Aus unserer Sicht kann der stetigen Überlastung der kriminalpolizeilichen Sachbearbeitung nur durch diese deutliche Anhebung entgegnet werden. Dies vor dem Hintergrund, dass der „K-Anteil“ in den Präsidien Ost-, Nord- und Westhessen zwischen 18% und 21% liegt und ungeachtet der Tatsache, dass eine nicht unbeträchtliche Zahl von Kolleginnen und Kollegen darunter subsumiert werden muss, die nicht an der „kriminalpolizeilichen Front“ arbeiten. Soweit – so schlecht.

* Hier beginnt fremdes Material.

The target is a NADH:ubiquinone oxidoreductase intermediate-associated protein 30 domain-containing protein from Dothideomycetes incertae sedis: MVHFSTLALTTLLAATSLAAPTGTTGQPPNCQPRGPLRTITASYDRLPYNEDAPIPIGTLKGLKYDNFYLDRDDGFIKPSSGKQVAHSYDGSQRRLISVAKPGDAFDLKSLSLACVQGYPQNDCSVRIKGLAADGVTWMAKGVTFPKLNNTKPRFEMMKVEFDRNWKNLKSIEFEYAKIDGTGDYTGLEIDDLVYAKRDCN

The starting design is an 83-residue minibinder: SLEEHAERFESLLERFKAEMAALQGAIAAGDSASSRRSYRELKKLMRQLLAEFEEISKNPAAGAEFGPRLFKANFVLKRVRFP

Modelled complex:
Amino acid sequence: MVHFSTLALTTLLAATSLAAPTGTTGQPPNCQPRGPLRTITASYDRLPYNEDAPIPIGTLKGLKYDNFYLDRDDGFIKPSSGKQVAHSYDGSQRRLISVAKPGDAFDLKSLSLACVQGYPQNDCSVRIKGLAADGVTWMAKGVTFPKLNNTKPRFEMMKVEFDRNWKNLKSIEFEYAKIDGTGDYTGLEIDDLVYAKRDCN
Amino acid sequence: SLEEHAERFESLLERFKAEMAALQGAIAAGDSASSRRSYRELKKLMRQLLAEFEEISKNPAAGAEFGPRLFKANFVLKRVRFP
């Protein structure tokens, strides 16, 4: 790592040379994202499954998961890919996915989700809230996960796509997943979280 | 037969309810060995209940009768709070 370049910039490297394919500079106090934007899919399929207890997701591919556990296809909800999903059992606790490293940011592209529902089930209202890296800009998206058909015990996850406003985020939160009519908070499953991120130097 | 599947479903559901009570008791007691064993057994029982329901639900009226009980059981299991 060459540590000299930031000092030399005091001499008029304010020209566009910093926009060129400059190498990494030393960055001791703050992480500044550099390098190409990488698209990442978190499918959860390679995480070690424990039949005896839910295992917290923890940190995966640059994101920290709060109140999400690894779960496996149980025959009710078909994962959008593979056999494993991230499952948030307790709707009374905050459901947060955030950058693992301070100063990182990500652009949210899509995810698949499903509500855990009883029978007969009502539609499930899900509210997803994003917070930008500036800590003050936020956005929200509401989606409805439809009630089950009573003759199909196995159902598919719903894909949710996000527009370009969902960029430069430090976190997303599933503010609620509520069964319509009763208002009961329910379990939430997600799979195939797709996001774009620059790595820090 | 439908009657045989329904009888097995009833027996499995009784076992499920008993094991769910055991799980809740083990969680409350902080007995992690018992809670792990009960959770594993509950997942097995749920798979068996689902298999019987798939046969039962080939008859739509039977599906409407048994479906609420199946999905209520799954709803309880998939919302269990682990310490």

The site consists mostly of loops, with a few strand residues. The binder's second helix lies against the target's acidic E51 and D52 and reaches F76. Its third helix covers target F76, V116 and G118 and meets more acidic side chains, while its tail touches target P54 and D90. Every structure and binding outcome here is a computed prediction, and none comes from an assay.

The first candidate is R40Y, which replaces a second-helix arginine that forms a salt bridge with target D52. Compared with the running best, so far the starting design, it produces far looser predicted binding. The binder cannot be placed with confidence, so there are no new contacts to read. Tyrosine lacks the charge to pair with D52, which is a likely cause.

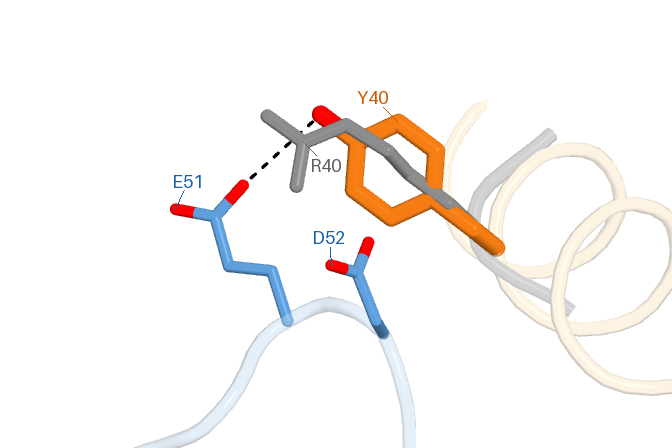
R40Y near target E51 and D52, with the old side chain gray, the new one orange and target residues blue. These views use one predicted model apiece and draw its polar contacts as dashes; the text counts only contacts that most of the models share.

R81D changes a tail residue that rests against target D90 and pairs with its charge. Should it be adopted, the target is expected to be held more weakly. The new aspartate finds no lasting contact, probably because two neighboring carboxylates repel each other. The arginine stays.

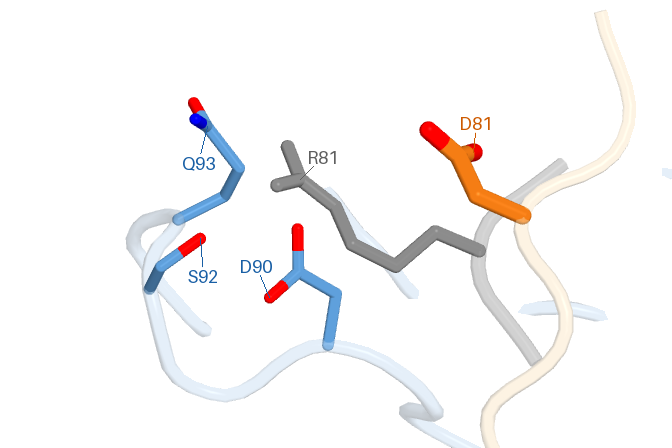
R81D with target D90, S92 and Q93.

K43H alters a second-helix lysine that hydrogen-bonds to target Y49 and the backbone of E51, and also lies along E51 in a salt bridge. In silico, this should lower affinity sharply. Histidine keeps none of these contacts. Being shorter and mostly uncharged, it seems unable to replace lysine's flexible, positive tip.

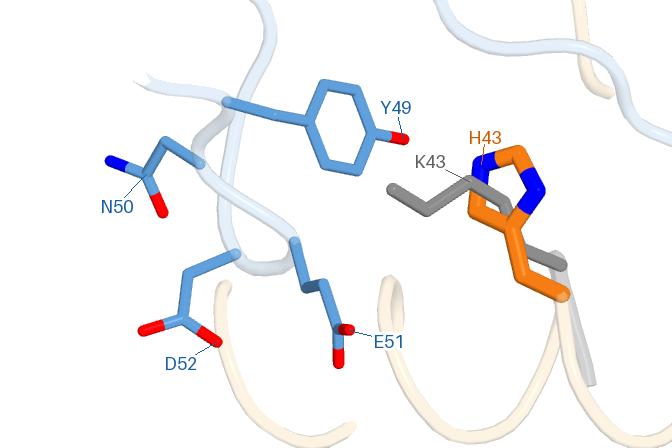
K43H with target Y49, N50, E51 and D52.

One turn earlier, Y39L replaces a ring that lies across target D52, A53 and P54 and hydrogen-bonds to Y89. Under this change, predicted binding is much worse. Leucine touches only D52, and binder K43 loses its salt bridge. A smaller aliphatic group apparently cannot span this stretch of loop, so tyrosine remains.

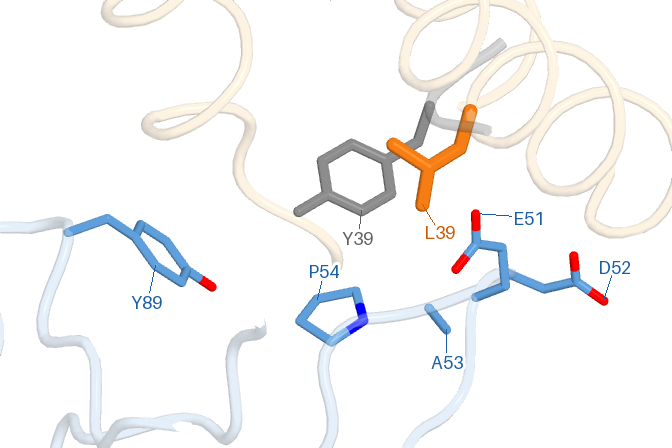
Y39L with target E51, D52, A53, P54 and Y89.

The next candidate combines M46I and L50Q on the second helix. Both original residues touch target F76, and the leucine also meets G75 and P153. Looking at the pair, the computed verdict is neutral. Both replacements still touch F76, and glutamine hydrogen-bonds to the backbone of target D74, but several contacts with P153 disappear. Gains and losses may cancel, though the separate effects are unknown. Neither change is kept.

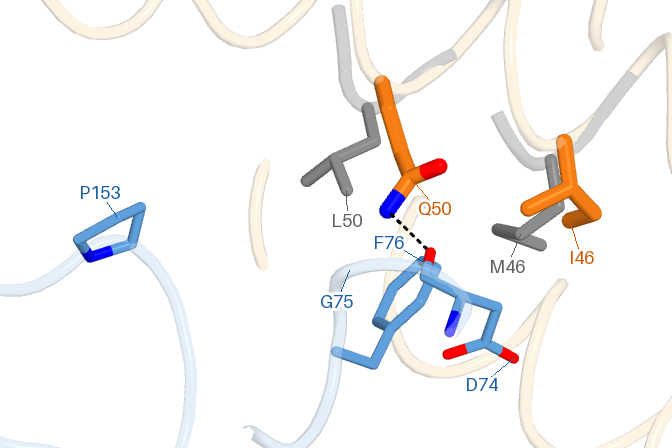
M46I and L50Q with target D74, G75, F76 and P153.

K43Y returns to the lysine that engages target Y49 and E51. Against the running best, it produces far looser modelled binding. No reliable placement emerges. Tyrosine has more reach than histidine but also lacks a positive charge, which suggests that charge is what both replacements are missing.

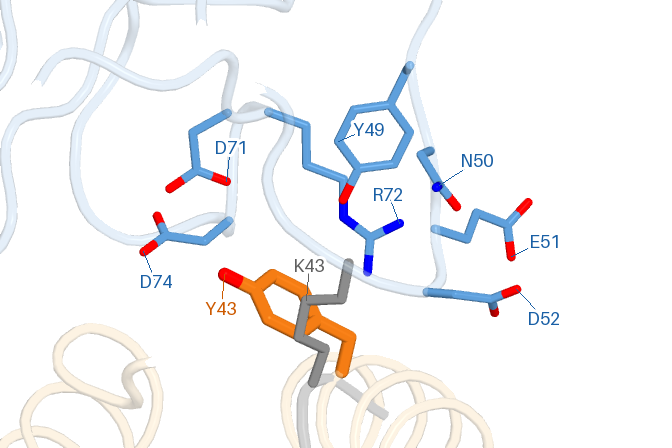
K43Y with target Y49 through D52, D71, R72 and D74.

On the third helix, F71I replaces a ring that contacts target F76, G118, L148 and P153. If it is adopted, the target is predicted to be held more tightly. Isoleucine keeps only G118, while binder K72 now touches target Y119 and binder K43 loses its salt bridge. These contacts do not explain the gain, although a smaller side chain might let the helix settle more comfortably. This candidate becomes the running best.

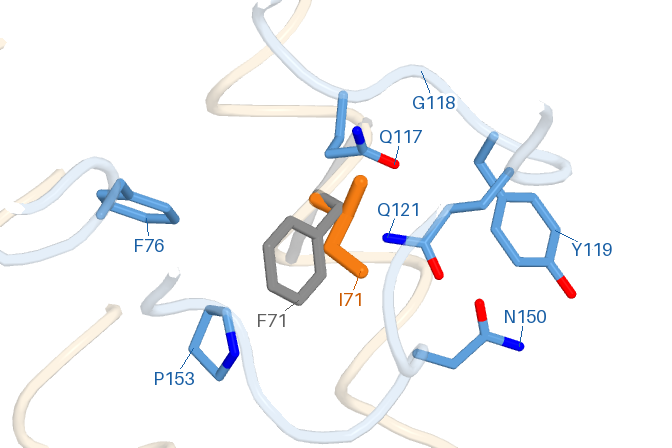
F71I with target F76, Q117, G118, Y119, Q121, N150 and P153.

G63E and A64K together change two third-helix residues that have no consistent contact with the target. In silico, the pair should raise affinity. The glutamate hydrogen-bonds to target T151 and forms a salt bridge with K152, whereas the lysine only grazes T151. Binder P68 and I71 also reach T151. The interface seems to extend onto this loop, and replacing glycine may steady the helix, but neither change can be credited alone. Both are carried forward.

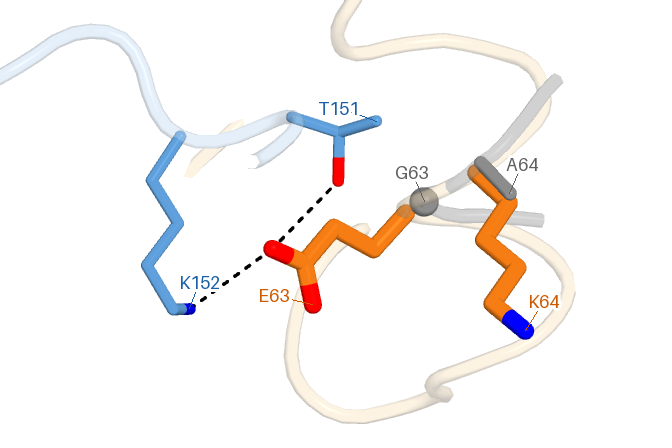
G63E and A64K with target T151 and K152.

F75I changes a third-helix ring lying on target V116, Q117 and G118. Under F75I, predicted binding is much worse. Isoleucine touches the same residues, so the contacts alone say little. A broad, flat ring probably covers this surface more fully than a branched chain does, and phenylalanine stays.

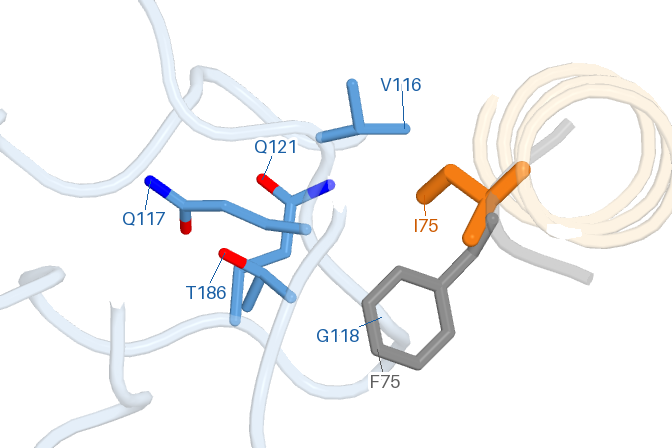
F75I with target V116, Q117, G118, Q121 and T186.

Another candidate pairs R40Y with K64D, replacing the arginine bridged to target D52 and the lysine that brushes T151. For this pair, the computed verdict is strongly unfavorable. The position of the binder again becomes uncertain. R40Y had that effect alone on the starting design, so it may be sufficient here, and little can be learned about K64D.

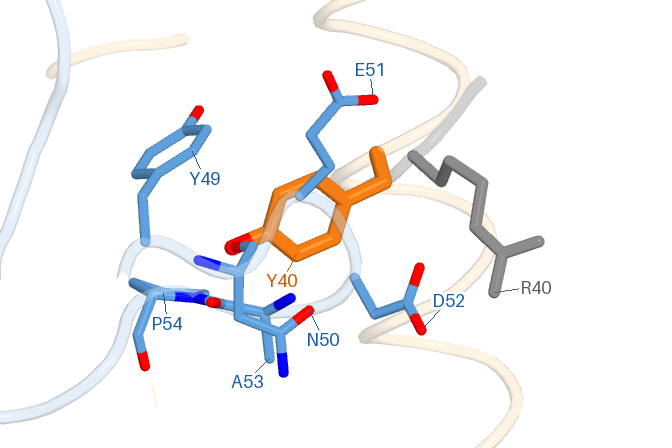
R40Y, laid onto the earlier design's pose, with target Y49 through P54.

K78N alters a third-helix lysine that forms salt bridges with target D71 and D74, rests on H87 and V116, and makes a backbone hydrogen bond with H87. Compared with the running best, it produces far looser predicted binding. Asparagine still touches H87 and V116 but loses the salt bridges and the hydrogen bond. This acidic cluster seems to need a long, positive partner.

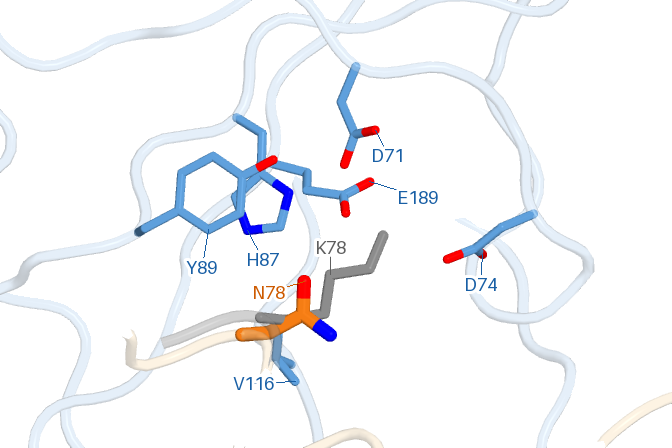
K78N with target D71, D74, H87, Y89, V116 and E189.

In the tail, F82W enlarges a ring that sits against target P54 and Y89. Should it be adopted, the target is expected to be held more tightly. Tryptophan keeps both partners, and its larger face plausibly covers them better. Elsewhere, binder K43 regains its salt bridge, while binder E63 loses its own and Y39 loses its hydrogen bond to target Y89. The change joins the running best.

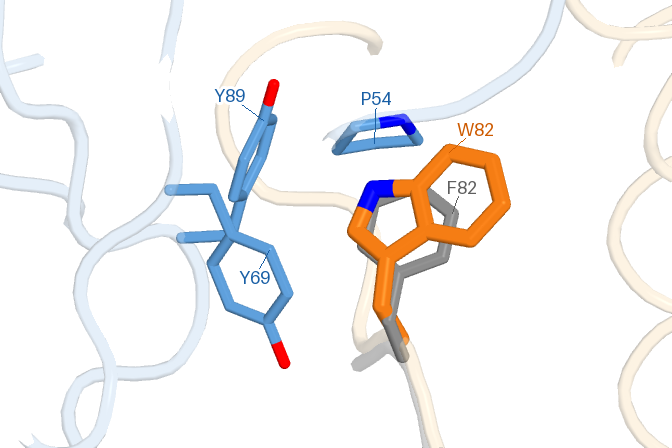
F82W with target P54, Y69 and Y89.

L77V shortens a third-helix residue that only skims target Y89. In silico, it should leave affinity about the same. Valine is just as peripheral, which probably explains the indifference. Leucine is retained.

Auch das leider zum Dauerthema avancierte Attraktivitätsproblem der Kriminalpolizei wurde tiefgehend mit Herrn Münch erörtert und verdeutlicht, dass es an der Zeit ist, einschneidende Verbesserungen einzuleiten, durch die die derzeit noch vorhandene hohe Motivation der Kolleginnen und Kollegen erhalten bleibt und dafür gesorgt wird, dass auch künftig ausreichend Bewerberinnen und Bewerber Interesse an einer kriminalpolizeilichen Verwendung zeigen.

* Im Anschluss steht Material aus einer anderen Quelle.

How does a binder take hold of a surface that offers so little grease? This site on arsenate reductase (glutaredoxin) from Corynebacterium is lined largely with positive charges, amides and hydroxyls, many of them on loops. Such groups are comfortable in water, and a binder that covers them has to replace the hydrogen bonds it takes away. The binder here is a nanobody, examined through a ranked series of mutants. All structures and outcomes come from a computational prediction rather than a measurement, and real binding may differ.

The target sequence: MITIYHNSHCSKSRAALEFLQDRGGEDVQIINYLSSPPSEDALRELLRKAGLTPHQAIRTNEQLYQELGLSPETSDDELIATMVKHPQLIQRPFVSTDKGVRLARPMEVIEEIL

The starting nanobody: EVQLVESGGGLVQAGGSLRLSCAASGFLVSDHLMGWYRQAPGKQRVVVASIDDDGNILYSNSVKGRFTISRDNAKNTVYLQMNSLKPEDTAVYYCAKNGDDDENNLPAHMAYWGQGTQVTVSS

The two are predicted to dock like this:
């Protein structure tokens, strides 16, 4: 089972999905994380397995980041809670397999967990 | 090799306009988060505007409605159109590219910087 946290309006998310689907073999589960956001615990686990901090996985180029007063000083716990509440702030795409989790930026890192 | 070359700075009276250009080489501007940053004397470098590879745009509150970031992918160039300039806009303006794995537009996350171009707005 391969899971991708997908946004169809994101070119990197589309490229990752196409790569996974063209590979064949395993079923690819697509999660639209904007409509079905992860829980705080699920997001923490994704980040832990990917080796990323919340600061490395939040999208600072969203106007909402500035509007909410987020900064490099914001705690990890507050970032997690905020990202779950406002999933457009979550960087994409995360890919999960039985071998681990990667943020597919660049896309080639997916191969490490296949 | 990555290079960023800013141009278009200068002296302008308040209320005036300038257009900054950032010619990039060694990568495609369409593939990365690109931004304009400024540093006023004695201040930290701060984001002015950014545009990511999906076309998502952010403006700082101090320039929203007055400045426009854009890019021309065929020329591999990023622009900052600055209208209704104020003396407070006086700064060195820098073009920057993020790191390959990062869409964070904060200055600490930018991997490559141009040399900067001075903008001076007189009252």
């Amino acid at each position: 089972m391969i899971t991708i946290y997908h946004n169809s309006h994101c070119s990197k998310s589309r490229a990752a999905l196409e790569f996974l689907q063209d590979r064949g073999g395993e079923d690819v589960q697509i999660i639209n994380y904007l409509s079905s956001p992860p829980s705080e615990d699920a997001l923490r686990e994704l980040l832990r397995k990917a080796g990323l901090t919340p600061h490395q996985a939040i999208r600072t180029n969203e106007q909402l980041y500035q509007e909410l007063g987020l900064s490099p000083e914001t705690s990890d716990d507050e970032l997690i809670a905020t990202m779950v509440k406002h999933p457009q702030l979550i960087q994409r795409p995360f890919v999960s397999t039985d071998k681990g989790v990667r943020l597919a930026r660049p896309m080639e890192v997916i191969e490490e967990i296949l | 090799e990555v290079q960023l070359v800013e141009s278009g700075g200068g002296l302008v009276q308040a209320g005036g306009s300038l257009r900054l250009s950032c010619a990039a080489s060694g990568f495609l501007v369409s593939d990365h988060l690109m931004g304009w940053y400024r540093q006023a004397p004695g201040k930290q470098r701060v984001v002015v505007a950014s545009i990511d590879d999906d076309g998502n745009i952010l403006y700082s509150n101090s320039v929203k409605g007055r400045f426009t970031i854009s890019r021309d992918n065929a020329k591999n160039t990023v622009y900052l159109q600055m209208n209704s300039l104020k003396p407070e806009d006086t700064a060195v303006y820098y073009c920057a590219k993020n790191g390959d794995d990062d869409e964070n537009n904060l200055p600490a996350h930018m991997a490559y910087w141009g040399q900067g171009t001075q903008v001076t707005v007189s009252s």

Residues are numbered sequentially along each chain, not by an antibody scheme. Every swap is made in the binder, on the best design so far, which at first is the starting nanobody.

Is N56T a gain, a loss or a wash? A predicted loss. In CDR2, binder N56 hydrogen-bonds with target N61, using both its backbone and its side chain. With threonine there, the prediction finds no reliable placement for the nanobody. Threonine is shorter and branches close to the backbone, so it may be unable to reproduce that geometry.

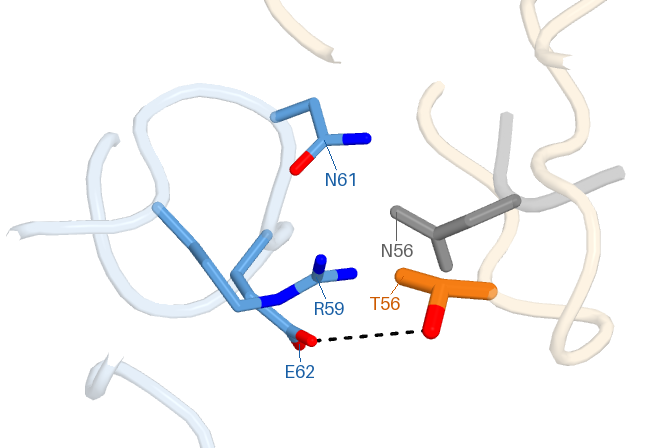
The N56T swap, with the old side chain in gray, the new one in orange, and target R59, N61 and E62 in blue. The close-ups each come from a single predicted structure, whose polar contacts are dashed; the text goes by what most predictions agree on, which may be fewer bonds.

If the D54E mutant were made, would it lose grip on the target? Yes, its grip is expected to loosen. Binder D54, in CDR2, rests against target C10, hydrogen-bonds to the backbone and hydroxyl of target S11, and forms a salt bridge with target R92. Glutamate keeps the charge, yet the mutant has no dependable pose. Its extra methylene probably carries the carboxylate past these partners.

Unter der Rubrik „Nachgefragt“ wurde nochmals auf ein Schreiben des BDK Hessen an Herrn Minister Beuth hingewiesen, in dem der Landesvorsitzende Dirk Peglow erneut die Forderung formulierte, die hessischen Kriminalbeamtinnen und -beamten ebenfalls bei den in § 112 HBG formulierten Ausnahmen zur vorzeitigen Versetzung in den Ruhestand zu berücksichtigen (Stichwort berücksichtigungsfähige Belastungszeiten).

Gewissermaßen vorausahnend wurde Herr Münch daran erinnert, dass die Kolleginnen und Kollegen der Kriminalpolizei bei anstehenden Hebungsprogrammen eine deutliche Berücksichtigung finden müssen und ein diesbezüglicher „Hinweis“ aus dem Landespolizeipräsidium an die hessischen Behördenleiter aus BDK-Sicht wünschenswert ist.

Diesem Gedanken folgend sind wir sehr gespannt, wie das von Herrn Minister Beuth am 08.09.17 verkündete Sicherheitspaket II Wirkung zeigt in dem, neben 240 zusätzlichen Ausbildungsstellen für 2018 und 2019 sowie 18,9 Millionen Euro für Ausrüstung und Ausstattung unter anderem auch 424 Stellenhebungen für beide Jahre vorgesehen sind.

Wir werden die Ansiedelung dieser Stellen mit Interesse begleiten, sind sie doch aus unserer Sicht die Grundlage für die Umsetzung einer langjährigen BDK-Forderung, alle Sachbearbeiterinnen und Sachbearbeiter standardisiert in die Besoldungsgruppe A 11 zu befördern.